A short ten months later presents a far different picture. In March, Palm indicated that it had shipped 960,000 phones for the fiscal third quarter that ended February 26th, an almost 300 percent increase from the year earlier. Unfortunately, only 408,000 of these phones were actually sold, leaving the company with a sizeable inventory overhang. Palm’s CEO noted in the Q3-2010 earning press release: “Our recent underperformance has been very disappointing, but the potential for Palm remains strong.” Now, several weeks later, the company is fielding acquisition offers. On the GigaOM network featured by Bloomberg Businessweek, Kevin Tofel notes how Palm slipped in marketing and advertising strategies related to the Palm Pre. “instead of marketing Pre smartphones as high-value handsets, the (Palm’s) carriers are holding fire sales to rid themselves of excess inventory.”
Optimism apparently has its limits when your products lack traction in the market.
On April 12th, news spread among the Silicon Valley crowd that Palm was quietly putting out feelers for a buyer. Initial speculation as to potential buyers looked to the Pacific Rim, as well as RIM, the company. Speculation ran high that Taiwan’s HTC, a high volume mobile phone producer, and best known lately for its Android phones, might be the best buyer for Palm. HTC’s production and supply chain scale, coupled with the Palm brand, could add a stronger competitive dimension. Another speculated buyer was China’s Lenovo, which of late has been moving toward broader diversification in its product offerings beyond laptops and PC’s. As I pen this posting, a Reuters news story indicates that HTC has dropped out of the bidding and Lenovo is now emerging as the leading candidate to buy Palm. Other potential acquirers are noted to be Chinese telecom companies Huawei Technologies or ZTE, but they may face intensified governmental scrutiny.

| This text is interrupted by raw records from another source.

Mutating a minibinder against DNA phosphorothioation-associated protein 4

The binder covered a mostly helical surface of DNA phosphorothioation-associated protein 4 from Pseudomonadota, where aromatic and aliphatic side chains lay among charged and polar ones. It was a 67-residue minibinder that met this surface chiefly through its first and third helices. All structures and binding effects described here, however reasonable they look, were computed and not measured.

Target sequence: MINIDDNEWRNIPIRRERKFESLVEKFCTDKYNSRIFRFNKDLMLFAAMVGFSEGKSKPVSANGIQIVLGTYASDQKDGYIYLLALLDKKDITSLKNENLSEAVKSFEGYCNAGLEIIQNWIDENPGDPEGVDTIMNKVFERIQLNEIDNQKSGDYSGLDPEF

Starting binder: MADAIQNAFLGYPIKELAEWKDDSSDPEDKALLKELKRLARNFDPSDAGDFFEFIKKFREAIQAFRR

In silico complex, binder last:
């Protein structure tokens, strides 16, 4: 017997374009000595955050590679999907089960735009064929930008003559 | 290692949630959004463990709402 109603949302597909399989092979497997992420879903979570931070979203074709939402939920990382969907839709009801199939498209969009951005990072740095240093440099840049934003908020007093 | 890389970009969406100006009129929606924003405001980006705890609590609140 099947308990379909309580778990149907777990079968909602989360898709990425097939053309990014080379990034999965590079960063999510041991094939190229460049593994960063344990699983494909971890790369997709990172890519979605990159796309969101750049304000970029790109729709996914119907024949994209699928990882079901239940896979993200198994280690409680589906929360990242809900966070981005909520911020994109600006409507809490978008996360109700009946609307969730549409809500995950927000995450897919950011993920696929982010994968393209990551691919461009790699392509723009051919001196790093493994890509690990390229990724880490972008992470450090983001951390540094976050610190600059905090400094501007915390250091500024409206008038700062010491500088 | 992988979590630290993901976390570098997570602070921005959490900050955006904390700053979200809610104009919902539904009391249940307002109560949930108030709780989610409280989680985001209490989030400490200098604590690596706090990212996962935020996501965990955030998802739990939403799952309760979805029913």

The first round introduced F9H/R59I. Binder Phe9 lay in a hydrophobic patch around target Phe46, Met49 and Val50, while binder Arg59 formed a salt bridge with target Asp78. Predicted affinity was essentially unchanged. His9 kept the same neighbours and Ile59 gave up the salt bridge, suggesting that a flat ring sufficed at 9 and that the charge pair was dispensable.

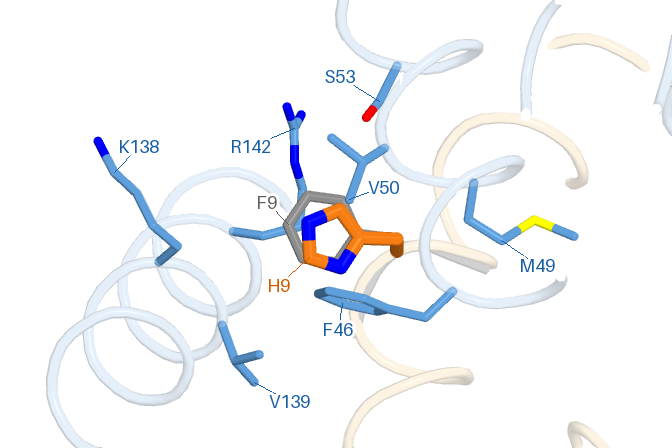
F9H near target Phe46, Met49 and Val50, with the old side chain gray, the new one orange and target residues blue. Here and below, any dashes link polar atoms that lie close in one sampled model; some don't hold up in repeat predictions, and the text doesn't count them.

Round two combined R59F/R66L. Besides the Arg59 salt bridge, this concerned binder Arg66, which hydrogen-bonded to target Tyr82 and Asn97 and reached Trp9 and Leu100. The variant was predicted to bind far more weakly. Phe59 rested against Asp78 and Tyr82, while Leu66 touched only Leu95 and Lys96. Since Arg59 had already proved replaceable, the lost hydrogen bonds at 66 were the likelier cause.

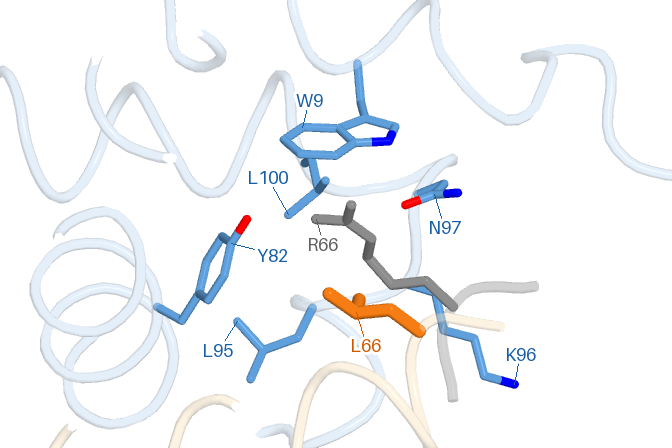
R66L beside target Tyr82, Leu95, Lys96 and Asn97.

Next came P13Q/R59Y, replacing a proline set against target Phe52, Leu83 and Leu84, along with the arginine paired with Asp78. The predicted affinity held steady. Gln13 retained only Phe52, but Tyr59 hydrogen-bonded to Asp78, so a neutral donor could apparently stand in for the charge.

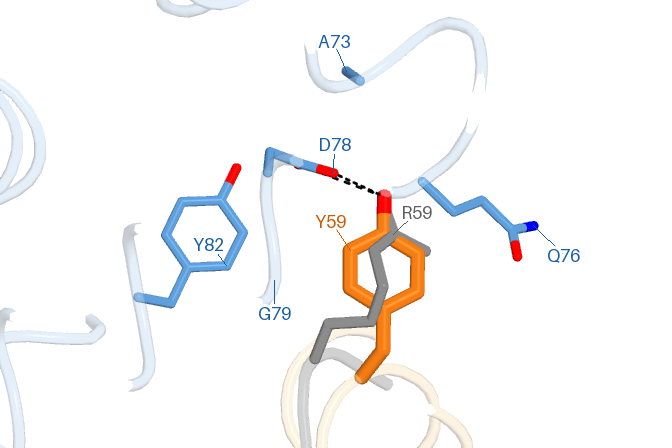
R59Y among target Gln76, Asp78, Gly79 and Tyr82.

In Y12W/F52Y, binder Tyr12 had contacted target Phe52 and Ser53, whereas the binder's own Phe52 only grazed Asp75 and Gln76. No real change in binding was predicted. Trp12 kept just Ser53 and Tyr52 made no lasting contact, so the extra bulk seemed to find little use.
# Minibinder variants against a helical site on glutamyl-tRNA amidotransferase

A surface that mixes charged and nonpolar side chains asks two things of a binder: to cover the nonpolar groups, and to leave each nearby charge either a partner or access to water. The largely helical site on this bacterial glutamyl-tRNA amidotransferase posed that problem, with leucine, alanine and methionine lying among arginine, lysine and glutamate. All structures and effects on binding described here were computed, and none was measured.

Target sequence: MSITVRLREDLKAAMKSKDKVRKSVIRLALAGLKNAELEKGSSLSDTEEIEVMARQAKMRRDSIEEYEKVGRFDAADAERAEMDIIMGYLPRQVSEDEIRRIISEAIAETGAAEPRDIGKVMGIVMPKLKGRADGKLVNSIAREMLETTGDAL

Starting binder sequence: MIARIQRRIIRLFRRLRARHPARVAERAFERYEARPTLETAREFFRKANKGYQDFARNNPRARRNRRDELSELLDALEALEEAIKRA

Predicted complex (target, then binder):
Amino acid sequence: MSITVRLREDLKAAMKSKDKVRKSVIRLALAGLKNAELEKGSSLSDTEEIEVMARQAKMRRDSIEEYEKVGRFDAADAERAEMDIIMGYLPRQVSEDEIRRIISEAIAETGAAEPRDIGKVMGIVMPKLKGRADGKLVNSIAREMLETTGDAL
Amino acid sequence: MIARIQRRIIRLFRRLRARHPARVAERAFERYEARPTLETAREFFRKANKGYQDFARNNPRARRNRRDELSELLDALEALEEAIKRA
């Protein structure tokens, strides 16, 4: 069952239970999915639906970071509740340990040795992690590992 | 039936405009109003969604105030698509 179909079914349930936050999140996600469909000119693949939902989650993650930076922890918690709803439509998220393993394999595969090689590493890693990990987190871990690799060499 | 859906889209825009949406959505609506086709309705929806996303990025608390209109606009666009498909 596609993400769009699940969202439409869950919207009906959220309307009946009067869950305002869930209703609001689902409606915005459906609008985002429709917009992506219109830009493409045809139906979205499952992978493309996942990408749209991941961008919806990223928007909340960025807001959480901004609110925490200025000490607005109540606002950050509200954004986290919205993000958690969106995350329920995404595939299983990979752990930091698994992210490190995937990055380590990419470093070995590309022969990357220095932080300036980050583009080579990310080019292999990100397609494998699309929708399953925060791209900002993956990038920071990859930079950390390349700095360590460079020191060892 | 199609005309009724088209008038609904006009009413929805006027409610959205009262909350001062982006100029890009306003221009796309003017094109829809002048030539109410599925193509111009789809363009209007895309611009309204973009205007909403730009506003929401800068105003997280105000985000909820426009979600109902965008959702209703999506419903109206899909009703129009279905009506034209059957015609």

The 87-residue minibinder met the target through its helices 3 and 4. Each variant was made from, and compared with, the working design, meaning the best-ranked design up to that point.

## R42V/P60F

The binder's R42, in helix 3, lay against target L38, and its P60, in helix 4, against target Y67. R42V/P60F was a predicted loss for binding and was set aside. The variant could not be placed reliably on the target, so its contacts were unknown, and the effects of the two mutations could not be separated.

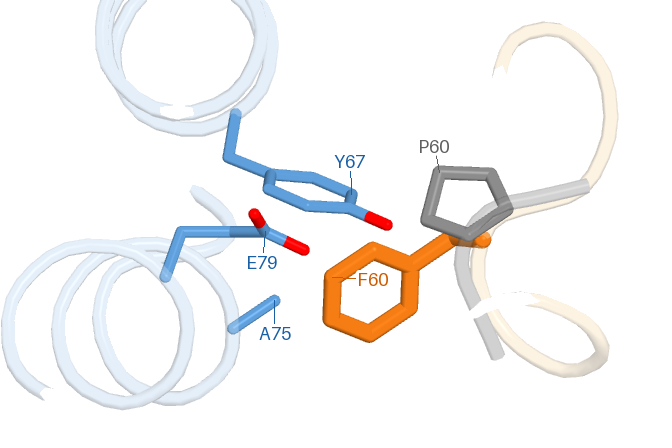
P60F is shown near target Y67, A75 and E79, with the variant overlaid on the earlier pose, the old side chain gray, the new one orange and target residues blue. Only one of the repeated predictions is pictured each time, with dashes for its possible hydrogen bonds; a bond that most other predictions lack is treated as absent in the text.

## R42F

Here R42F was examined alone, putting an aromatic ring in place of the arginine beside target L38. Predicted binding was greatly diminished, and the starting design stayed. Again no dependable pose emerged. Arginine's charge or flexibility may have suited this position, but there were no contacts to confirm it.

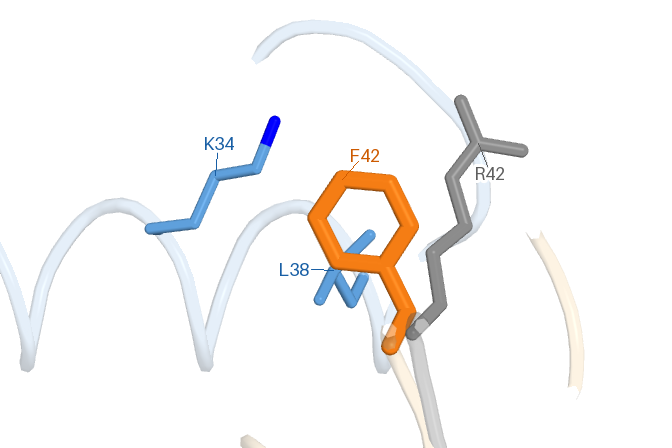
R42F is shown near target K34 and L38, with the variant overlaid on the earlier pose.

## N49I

Palm faced many insurmountable obstacles in its quest to be the potential iPhone alternative. We can all speculate as to which of these obstacles turned out to be the Achilles heel. It could be the initial choice of carrier distribution and channel partners, difficulties in initially scaling-up production capabilities, or the fact that Apple’s momentum in the market is insurmountable at this point.
In my view, two conclusions are obvious regarding the current state of Palm. First, in spite of its current independent focused bravado, Palm can no longer remain an independent company. There is also a strong likelihood that a current U.S. multinational brand will be assumed by some Asian acquirer, and timing could not be more ideal. Second, as we often point out, end-to-end supply chain capability must always be aligned to the needs of the overall business. In the case of Palm, supply chain ramp-up was not aligned to sales and marketing execution.
What is your view? Where did Palm’s supply chain strategy falter? Which company will benefit most from acquiring Palm and which is the most likely to actually pull-off an acquisition of Palm?